Surprisingly, my favorite part of the film ended up being the part I most dreaded going in: the actors playing the iconic members of the original SNL cast. To be sure, none of these actors rival their real-world counterparts’ comedy chops (and they’re all probably at least a couple of degrees more good-looking than they ought to be), but each captures the essence of their roles in delightful ways. The standout is probably Lamorne Morris, who hilariously embodies Garrett Morris (no relation) as he ponders what exactly he’s doing there, not only as the show’s sole Black cast member, but also as an acclaimed stage actor and playwright nearly a decade older than his costars; indeed, the elder Morris often draws the short stick in accounts of the show’s history, and it’s nice to see his brilliant contributions get the recognition they deserve. The other actors have perhaps less work to do given the higher profiles of their characters, but all do quite well in conveying what made them so special, from the oddball intensity of Dylan O’Brien’s Dan Aykroyd to the pixyish sweetness of Ella Hunt’s Gilda Radner (regrettably, like the show itself, Saturday Night can’t quite figure out what to do with Kim Matula’s Jane Curtin or Emily Fairn’s Laraine Newman, but even they get a few good moments in each). No one will confuse them for the real thing, but it feels a bit like spending time with some old friends nonetheless.

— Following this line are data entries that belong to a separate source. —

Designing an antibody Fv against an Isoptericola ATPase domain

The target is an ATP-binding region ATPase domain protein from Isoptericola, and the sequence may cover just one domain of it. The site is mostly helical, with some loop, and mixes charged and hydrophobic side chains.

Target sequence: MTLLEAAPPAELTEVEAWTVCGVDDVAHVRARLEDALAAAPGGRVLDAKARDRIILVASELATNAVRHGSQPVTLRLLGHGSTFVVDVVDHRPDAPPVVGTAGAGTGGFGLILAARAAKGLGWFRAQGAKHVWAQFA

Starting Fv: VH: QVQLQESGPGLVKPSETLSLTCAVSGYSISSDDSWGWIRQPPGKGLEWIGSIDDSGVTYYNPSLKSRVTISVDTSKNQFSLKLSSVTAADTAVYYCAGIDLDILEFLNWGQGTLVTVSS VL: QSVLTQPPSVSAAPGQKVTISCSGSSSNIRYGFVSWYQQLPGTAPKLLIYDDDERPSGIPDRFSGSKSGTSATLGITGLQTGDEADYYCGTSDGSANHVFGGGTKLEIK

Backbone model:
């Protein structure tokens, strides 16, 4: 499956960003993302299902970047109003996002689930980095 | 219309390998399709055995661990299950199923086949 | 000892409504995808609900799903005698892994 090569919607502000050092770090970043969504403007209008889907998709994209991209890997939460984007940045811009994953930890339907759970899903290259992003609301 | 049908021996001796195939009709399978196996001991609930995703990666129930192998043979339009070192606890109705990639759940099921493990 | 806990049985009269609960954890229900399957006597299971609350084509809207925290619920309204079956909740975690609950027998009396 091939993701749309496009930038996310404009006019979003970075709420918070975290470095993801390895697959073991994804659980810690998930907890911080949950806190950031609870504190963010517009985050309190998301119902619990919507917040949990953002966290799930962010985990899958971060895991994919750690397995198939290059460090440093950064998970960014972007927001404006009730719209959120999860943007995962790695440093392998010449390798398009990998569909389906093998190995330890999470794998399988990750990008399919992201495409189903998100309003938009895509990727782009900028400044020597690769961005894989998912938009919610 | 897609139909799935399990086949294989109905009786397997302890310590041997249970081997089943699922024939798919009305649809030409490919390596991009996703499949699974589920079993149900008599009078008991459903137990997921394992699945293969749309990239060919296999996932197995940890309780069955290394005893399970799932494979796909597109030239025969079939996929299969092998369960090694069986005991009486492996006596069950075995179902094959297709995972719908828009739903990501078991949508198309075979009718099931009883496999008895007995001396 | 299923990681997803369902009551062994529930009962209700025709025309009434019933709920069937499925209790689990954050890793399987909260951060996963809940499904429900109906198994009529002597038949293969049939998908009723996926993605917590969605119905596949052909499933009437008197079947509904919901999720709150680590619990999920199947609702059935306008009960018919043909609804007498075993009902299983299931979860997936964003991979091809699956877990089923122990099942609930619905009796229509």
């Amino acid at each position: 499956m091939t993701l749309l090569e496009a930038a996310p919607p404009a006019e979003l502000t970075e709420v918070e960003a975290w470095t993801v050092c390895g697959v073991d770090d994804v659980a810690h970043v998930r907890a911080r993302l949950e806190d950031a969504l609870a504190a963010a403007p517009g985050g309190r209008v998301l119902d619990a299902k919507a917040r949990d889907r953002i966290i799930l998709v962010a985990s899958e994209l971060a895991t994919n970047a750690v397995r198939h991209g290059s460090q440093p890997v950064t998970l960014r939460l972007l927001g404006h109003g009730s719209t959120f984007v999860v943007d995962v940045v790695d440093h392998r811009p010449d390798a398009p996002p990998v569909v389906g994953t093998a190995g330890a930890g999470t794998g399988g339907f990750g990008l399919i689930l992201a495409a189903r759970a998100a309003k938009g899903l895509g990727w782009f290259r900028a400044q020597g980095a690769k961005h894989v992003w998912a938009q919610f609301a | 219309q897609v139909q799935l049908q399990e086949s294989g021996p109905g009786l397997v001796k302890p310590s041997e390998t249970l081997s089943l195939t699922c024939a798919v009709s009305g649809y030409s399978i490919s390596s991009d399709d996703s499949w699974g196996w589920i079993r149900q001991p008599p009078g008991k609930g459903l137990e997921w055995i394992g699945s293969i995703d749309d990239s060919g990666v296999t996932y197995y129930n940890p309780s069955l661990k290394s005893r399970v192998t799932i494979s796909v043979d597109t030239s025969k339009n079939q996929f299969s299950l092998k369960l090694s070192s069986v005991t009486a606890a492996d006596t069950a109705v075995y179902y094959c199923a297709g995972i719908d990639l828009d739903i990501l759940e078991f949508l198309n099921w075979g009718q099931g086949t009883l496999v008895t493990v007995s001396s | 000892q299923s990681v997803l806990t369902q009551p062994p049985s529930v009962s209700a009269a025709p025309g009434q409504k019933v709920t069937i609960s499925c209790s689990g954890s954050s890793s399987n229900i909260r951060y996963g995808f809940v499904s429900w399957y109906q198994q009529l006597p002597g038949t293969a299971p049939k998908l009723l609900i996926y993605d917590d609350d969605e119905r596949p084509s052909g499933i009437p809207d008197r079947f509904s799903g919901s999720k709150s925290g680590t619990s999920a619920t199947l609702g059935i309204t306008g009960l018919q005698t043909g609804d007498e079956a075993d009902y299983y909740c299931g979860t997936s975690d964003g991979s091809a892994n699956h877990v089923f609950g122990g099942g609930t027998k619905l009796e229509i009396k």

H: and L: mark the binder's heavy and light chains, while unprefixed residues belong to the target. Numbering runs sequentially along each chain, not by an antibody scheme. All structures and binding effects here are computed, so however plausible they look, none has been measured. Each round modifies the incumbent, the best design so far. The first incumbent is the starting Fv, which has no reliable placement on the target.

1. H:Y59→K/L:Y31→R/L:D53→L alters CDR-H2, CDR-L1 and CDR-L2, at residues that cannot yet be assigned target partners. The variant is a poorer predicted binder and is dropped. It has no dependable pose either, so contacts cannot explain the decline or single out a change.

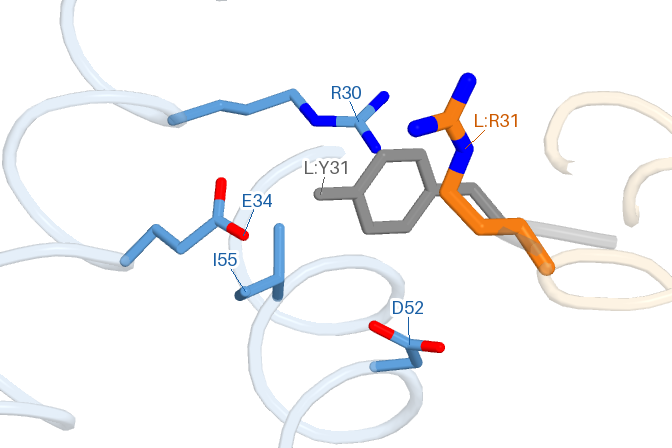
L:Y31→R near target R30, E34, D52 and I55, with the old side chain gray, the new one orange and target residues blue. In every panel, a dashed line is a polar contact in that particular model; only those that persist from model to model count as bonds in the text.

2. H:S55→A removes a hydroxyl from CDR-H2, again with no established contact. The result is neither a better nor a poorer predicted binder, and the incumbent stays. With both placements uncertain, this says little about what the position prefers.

I’ve railed more than once in this space against the too-glossy Hollywood biopics which tend to crop up this time of year, which often function as wax museums more than proper movies. I can’t quite argue that this is not the case with Saturday Night, which is stuffed to the gills with contemporary actors reviving familiar faces and their most famous bits. But wax museums stay in business for a reason, and having grown up a dyed-in-the-wool comedy nerd I can’t pretend to be immune to Saturday Night’s charms. Saturday Night is not a great movie, and as history it’s downright spurious, but there is great pleasure to be drawn from spending an hour and a half in this space with these characters. I can imagine myself returning to this movie as a comfort watch further down the road, which is more than I can say for most of a given year’s prestige pictures. I went in ready to hate Saturday Night, but, in the words of Emily Litella: never mind.
Saturday Night
2024
dir. Jason Reitman
99 min.
Opens Friday, 10/11 @ Coolidge Corner Theatre, Somerville Theatre, and theaters everywhere.